Die schrecklichen Kinder (Originaltitel: Les Enfants terribles) ist ein französischer Film aus dem Jahr 1950. Regie führte Jean-Pierre Melville. Der Film basiert auf dem gleichnamigen, 1929 im Verlag Grasset veröffentlichten Roman von Jean Cocteau, der auch den Off-Kommentar des Films spricht.

Handlung[Bearbeiten | Quelltext bearbeiten]

Der Film handelt von der inzestuösen Beziehung der Geschwister Elisabeth und Paul.

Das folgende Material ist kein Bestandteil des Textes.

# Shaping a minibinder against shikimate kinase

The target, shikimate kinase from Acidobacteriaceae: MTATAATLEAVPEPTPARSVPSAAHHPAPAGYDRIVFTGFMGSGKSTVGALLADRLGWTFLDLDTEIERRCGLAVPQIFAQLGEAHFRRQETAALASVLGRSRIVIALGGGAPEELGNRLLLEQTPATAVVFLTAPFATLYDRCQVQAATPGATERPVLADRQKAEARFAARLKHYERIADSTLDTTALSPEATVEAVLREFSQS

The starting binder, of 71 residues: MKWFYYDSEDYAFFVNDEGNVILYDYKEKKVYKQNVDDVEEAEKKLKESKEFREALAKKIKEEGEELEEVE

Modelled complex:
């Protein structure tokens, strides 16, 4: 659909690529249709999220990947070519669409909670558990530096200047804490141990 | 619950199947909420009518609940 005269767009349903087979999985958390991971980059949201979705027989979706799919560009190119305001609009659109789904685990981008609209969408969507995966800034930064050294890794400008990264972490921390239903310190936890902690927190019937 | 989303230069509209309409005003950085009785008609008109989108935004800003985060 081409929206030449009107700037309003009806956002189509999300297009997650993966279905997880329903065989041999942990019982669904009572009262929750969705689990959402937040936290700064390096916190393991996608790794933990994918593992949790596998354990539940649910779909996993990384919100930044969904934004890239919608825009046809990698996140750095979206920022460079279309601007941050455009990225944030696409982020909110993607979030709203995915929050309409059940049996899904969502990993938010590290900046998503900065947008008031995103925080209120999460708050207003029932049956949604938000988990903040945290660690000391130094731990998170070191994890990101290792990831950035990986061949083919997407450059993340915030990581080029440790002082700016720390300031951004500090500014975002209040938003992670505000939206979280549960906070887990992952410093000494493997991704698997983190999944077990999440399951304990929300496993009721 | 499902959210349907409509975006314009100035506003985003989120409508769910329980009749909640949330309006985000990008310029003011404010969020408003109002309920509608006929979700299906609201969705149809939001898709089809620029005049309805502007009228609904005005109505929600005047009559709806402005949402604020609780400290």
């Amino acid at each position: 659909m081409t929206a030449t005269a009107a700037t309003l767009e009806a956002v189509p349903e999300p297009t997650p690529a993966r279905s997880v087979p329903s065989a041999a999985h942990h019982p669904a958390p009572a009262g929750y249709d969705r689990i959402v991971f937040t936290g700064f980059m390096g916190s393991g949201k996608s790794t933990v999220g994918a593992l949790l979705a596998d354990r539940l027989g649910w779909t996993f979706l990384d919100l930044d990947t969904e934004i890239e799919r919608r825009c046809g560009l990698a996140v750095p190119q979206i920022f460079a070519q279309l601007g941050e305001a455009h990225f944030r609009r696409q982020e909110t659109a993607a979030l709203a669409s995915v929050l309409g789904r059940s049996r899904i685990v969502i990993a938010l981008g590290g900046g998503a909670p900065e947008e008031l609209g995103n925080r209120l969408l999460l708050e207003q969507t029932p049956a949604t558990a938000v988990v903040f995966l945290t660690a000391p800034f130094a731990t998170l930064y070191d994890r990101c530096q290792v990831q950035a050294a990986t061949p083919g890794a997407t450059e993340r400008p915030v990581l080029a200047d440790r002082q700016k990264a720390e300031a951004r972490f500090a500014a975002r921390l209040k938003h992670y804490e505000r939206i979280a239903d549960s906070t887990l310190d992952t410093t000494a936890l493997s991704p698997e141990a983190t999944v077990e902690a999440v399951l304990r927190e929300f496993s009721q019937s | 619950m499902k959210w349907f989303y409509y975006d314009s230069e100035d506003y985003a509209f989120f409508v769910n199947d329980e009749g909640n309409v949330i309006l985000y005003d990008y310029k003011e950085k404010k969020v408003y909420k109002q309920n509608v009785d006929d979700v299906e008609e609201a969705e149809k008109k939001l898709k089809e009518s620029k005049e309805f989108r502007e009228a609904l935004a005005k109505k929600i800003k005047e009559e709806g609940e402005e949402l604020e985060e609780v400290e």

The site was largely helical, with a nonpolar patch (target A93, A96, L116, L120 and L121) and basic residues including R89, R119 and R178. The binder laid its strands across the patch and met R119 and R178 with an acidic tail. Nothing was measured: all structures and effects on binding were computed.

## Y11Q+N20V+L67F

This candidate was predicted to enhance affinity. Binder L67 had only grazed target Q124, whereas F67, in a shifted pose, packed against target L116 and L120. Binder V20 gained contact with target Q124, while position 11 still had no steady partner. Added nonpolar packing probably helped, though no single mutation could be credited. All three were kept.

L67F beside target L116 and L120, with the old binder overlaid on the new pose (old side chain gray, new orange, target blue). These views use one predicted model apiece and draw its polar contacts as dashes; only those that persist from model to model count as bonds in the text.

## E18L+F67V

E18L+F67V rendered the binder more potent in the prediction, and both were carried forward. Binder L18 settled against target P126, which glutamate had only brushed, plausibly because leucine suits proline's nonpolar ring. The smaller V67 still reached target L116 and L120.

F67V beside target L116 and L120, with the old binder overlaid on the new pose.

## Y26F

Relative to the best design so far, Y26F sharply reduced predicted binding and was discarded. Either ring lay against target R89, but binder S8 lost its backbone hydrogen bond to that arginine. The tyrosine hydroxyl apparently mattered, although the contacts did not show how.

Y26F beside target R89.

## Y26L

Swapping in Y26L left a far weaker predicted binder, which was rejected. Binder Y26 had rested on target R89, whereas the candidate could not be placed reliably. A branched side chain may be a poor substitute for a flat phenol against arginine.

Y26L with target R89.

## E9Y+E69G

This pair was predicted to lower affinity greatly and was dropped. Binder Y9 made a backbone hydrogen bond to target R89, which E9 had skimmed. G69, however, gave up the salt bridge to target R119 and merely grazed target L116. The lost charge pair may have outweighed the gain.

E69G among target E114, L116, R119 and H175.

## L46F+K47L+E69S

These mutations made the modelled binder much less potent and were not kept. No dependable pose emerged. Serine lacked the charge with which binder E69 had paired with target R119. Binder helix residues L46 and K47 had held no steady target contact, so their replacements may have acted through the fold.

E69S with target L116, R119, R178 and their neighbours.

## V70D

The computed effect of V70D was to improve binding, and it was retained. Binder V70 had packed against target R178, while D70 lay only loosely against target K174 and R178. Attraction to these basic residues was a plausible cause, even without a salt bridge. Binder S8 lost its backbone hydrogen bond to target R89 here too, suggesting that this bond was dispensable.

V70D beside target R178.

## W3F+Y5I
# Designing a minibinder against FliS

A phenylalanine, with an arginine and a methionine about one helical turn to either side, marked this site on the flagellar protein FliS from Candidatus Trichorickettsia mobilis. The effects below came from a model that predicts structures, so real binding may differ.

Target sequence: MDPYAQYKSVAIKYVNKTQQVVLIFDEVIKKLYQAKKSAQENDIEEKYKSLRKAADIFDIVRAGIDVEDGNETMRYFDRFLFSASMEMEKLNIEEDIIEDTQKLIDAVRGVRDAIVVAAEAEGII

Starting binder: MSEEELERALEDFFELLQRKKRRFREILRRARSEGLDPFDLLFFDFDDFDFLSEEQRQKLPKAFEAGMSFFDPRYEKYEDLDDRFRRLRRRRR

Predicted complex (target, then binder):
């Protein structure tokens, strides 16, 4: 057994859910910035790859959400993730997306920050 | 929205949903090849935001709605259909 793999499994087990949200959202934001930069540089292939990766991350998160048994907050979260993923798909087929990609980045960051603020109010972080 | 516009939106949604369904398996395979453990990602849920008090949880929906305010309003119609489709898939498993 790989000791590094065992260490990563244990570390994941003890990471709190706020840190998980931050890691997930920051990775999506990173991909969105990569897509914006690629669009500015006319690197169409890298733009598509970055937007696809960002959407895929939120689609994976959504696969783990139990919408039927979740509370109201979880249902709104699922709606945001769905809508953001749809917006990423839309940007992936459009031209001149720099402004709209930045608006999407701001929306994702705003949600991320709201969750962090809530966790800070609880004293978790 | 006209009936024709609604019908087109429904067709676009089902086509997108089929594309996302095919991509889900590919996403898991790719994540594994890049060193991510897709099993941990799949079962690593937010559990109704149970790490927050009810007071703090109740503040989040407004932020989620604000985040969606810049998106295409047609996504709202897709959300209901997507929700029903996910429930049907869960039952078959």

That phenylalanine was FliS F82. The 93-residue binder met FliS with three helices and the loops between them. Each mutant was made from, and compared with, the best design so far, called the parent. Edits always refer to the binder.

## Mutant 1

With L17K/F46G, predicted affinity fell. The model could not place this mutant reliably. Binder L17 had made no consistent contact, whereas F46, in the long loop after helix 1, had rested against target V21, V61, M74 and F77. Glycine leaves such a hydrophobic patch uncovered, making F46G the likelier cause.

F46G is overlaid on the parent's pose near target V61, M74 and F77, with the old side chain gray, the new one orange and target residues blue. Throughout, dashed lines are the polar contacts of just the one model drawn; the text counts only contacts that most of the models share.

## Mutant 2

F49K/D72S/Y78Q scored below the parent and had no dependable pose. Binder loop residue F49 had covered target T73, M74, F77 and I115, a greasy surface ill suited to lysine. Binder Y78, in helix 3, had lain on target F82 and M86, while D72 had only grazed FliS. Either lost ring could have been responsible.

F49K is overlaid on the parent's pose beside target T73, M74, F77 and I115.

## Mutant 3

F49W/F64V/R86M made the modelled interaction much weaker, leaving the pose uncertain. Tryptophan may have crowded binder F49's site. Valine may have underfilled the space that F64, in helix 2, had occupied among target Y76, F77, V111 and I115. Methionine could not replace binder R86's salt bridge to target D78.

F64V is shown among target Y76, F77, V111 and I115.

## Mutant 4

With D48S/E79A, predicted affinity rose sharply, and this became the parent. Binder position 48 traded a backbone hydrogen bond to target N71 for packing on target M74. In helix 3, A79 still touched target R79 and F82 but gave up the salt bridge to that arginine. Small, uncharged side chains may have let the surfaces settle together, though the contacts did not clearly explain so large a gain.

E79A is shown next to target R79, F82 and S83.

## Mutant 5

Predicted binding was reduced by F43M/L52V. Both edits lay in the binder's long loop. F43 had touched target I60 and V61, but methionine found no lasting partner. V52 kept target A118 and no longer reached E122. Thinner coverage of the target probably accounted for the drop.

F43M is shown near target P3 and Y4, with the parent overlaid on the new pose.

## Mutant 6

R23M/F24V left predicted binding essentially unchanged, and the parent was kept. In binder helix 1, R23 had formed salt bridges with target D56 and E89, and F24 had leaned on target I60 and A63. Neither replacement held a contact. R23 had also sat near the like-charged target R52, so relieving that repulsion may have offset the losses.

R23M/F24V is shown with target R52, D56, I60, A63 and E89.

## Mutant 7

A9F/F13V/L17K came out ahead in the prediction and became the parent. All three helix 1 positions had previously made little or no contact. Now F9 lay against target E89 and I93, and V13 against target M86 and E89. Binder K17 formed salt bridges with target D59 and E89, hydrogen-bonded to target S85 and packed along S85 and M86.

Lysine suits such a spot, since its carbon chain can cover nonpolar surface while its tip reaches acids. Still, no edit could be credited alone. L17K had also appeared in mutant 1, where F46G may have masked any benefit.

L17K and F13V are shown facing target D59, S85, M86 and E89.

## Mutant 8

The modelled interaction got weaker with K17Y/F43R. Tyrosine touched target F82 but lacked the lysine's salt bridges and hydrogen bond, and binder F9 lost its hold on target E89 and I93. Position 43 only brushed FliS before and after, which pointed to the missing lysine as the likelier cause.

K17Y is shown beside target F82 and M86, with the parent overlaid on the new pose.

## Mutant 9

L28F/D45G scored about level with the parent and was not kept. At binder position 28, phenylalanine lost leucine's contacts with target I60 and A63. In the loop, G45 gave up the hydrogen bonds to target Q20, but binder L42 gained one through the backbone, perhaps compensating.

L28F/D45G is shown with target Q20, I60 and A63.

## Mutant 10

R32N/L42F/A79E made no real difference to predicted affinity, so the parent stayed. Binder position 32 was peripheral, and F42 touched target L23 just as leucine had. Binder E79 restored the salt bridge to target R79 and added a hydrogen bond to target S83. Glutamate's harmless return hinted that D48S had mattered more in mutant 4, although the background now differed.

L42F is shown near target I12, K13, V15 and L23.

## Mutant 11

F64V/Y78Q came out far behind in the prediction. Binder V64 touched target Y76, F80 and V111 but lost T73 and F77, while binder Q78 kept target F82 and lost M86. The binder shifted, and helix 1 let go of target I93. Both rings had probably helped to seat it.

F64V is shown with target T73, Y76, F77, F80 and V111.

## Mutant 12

Gemeinsam leben sie in einem Zimmer in der Pariser Wohnung ihrer kranken, bettlägerigen Mutter. Paul ist von seinem Schulfreund Dargelos angetan. Der Film beginnt, als Paul von einem Schneeball, den Dargelos geworfen und in dem er einen Stein verborgen hat, getroffen wird. Paul wird strenge Bettruhe verordnet, und seine etwas ältere Schwester Elisabeth muss ihn pflegen. Dabei wird die Beziehung zwischen den beiden Geschwistern immer intimer. Nach dem Tod der Mutter und einer gemeinsam mit dem jungen Gérard und dessen Onkel unternommenen Reise ans Mittelmeer lädt Elisabeth jenen Gérard ein, zu ihnen in die Wohnung zu ziehen. Streit und Intimität zwischen Elisabeth und Paul lösen einander ab. „Das Zimmertheater begann um 11 Uhr nachts“, heißt es im Kommentar. Gérard ist Zuschauer dieser theaterreifen Szenen.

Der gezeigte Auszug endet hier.